Segment Open
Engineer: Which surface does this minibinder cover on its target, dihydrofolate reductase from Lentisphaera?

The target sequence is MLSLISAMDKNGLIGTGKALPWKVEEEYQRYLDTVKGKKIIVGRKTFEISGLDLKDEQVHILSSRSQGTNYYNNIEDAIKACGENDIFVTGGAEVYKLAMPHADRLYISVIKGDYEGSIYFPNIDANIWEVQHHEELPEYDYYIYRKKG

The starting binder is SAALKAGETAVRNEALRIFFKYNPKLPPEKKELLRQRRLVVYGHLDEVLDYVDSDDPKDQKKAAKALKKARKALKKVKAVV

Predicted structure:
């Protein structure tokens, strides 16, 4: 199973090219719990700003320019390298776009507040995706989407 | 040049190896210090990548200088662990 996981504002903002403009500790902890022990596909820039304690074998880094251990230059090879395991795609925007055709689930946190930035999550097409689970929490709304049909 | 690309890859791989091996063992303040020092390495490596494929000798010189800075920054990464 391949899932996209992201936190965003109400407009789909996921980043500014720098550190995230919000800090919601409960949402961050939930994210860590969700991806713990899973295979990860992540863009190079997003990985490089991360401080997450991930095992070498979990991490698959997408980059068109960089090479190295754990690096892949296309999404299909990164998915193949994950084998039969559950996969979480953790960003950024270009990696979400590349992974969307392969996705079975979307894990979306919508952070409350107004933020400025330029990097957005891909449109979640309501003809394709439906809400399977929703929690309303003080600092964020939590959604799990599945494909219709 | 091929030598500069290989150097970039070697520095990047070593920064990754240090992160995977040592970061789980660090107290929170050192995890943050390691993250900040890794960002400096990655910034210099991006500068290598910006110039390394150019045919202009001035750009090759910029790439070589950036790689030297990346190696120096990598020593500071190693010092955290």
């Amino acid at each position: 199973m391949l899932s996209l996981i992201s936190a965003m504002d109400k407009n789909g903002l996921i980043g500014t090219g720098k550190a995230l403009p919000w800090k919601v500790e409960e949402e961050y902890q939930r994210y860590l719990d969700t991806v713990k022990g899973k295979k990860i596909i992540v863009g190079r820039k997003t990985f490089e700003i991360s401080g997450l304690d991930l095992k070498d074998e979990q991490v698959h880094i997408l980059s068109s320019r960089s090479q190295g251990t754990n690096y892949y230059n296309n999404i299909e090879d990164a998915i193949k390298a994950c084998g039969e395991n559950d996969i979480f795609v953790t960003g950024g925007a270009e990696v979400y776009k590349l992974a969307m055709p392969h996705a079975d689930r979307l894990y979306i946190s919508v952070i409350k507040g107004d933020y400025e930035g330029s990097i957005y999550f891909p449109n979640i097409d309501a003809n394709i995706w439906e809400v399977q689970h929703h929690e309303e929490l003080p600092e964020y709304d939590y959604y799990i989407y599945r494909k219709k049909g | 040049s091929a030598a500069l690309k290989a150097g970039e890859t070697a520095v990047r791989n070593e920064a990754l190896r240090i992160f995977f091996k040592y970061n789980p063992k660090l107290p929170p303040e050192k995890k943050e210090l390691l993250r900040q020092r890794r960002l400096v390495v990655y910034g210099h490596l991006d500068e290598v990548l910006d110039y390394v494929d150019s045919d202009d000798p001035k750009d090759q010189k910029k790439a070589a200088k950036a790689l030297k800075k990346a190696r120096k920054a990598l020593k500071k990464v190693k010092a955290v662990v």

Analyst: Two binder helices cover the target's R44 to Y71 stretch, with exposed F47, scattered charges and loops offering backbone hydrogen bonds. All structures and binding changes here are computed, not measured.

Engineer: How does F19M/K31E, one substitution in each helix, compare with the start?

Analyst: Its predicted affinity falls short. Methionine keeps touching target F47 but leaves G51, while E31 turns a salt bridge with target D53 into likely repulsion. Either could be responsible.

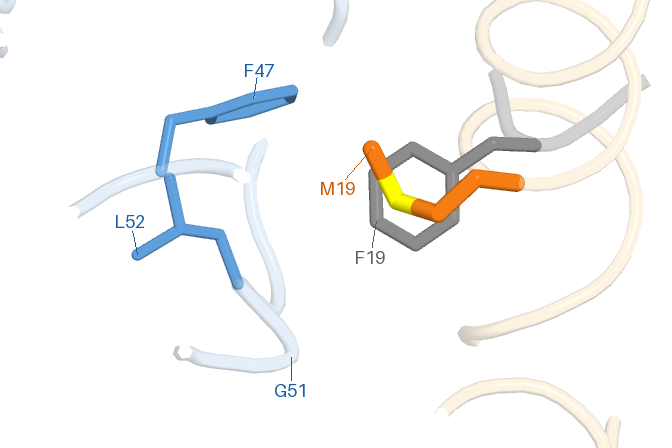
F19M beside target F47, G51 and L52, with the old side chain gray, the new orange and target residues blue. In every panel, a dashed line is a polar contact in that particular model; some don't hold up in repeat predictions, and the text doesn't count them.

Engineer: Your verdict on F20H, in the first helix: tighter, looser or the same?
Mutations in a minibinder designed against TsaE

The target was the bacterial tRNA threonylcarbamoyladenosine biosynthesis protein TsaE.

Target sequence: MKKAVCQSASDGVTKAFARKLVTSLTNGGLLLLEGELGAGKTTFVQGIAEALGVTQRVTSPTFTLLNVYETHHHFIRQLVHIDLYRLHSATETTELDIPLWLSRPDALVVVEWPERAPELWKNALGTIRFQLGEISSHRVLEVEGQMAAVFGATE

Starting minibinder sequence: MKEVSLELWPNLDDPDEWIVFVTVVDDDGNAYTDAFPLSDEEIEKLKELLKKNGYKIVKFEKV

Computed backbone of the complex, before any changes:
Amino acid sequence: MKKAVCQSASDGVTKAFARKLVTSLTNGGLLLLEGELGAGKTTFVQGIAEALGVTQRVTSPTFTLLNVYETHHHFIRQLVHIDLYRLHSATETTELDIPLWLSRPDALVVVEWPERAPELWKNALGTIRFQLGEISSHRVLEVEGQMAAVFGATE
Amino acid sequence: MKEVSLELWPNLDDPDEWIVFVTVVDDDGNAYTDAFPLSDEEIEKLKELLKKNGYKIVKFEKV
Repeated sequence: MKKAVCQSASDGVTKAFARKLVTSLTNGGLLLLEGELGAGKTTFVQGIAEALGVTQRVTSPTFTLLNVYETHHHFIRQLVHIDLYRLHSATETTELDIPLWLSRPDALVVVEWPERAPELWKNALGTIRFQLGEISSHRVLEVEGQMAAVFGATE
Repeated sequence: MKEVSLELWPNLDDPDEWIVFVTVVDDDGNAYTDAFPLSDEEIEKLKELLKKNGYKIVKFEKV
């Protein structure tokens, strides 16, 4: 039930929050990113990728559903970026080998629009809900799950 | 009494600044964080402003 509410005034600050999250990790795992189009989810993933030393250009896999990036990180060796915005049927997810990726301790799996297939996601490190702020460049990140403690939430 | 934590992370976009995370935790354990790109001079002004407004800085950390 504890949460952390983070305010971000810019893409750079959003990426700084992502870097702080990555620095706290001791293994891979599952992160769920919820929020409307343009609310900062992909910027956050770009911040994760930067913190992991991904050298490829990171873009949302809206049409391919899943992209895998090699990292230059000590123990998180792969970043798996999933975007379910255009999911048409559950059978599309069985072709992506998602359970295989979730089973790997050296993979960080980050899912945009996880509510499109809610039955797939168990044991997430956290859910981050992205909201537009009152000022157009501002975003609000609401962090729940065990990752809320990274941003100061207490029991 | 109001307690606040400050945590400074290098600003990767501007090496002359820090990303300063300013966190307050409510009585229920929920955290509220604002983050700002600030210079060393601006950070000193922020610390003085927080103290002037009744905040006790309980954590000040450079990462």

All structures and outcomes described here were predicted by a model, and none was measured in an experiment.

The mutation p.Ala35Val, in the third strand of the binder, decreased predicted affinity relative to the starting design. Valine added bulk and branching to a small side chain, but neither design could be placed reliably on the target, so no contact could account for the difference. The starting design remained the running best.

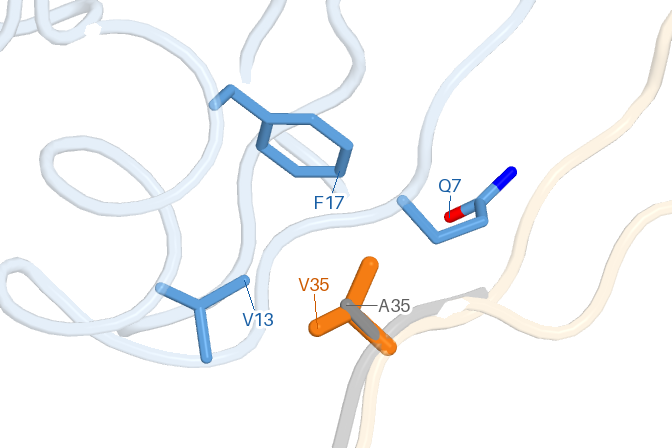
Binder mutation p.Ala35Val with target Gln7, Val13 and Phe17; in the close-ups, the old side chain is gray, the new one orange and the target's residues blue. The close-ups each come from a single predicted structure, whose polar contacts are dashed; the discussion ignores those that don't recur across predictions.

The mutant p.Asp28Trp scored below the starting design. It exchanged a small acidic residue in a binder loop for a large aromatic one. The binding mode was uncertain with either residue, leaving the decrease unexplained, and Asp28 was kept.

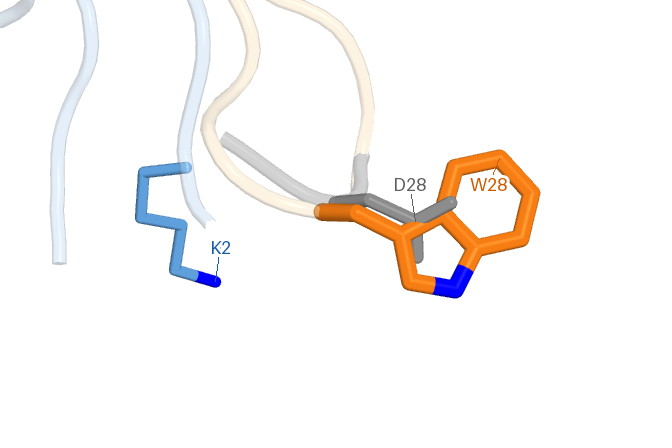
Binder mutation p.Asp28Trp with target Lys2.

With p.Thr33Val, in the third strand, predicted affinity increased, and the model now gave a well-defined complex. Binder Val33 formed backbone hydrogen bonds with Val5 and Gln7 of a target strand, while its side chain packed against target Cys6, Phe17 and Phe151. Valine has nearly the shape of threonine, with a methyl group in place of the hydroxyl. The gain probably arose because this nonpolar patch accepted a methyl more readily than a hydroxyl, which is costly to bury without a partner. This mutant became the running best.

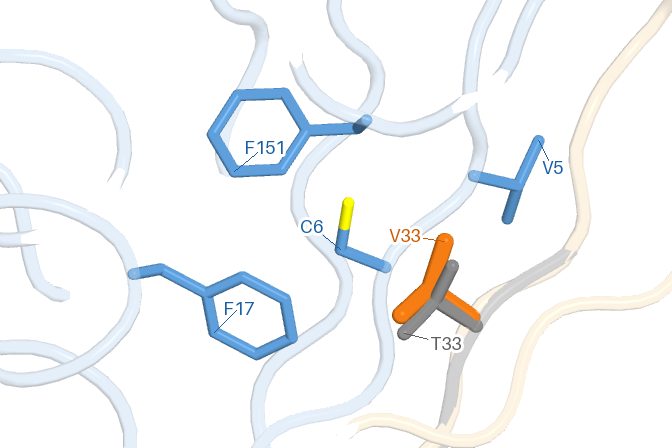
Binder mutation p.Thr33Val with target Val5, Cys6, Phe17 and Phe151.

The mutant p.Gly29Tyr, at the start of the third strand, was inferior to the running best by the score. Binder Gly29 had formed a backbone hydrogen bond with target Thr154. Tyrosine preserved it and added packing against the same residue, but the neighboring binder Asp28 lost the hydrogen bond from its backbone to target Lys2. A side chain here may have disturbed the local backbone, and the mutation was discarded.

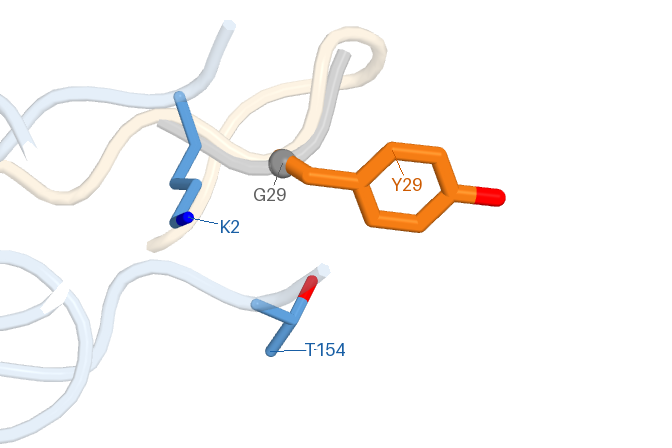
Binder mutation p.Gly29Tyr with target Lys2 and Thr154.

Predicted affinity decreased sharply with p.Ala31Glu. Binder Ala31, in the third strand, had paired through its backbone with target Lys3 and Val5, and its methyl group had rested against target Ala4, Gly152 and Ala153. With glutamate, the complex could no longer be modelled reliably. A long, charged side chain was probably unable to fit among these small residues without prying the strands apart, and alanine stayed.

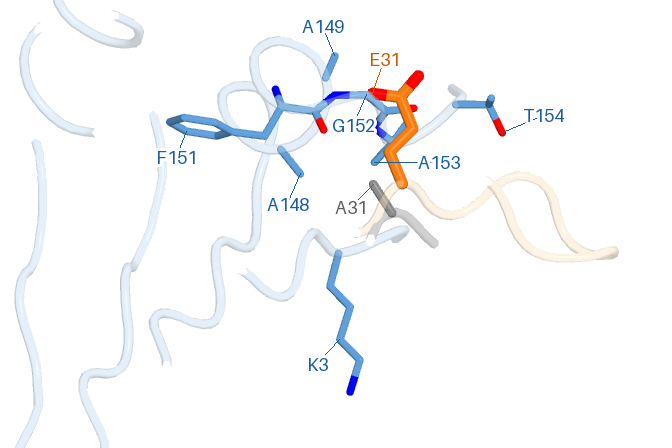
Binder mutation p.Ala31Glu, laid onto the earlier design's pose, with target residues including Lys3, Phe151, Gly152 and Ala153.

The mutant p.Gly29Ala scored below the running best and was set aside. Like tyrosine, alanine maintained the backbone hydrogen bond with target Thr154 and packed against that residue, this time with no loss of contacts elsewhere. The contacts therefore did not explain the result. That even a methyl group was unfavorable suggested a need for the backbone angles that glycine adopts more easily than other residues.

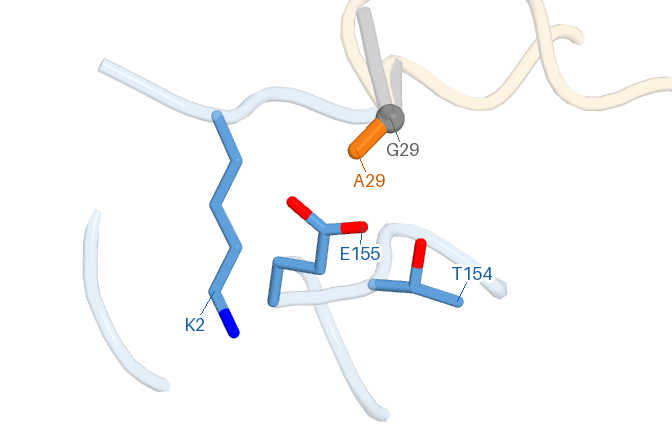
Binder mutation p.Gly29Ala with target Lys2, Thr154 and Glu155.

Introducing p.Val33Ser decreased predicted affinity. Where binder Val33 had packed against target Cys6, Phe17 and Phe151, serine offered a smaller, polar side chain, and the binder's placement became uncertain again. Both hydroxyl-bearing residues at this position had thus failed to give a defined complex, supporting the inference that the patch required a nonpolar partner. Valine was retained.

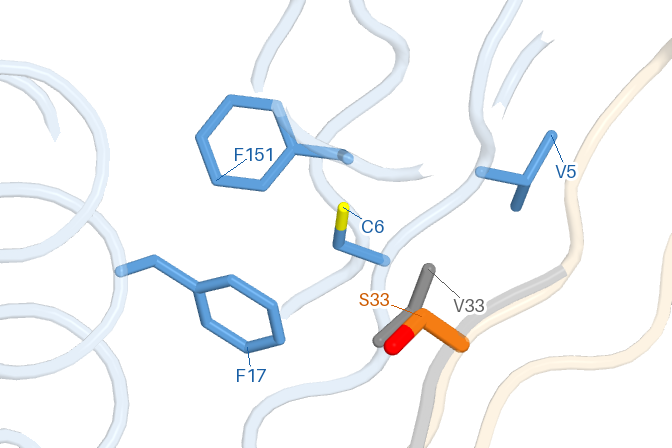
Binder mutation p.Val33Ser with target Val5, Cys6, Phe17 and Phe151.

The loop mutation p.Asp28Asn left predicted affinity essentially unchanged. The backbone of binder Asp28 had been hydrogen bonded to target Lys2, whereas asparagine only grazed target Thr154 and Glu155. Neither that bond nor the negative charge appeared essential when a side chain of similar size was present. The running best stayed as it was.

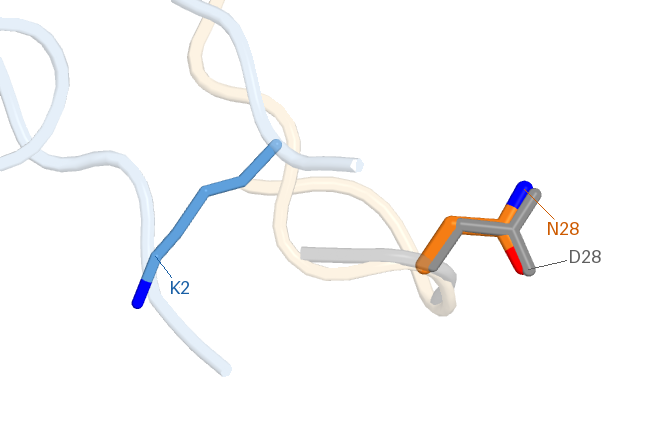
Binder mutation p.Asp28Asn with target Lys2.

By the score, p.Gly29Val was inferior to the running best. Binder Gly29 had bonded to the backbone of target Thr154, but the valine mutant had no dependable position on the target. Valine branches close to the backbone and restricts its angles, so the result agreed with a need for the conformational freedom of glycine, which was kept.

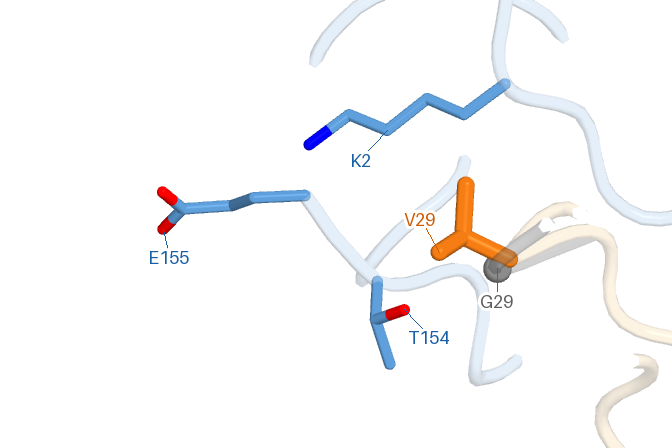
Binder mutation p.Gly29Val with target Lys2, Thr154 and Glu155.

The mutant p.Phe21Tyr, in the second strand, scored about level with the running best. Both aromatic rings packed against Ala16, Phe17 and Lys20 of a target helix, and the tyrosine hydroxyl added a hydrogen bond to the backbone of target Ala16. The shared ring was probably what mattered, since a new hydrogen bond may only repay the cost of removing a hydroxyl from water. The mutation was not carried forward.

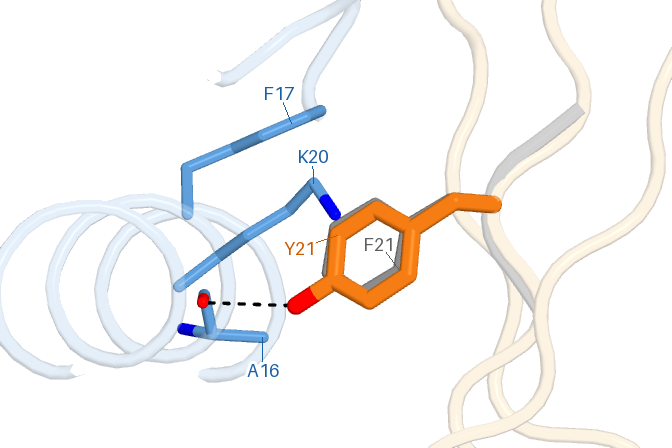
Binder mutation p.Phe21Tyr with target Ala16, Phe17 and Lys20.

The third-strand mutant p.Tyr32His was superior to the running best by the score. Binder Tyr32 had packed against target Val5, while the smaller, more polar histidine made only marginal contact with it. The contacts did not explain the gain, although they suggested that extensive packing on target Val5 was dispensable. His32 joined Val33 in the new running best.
Segment Closed
--- Work order ---
Using the entries above, extract exactly the lines from the one that contains "Predicted affinity decreased" through the one that contains "Binder mutation p.Gly29Ala". Do not carry over any pictures.

--- Worked solution ---
Predicted affinity decreased sharply with p.Ala31Glu. Binder Ala31, in the third strand, had paired through its backbone with target Lys3 and Val5, and its methyl group had rested against target Ala4, Gly152 and Ala153. With glutamate, the complex could no longer be modelled reliably. A long, charged side chain was probably unable to fit among these small residues without prying the strands apart, and alanine stayed.

Binder mutation p.Ala31Glu, laid onto the earlier design's pose, with target residues including Lys3, Phe151, Gly152 and Ala153.

The mutant p.Gly29Ala scored below the running best and was set aside. Like tyrosine, alanine maintained the backbone hydrogen bond with target Thr154 and packed against that residue, this time with no loss of contacts elsewhere. The contacts therefore did not explain the result. That even a methyl group was unfavorable suggested a need for the backbone angles that glycine adopts more easily than other residues.

Binder mutation p.Gly29Ala with target Lys2, Thr154 and Glu155.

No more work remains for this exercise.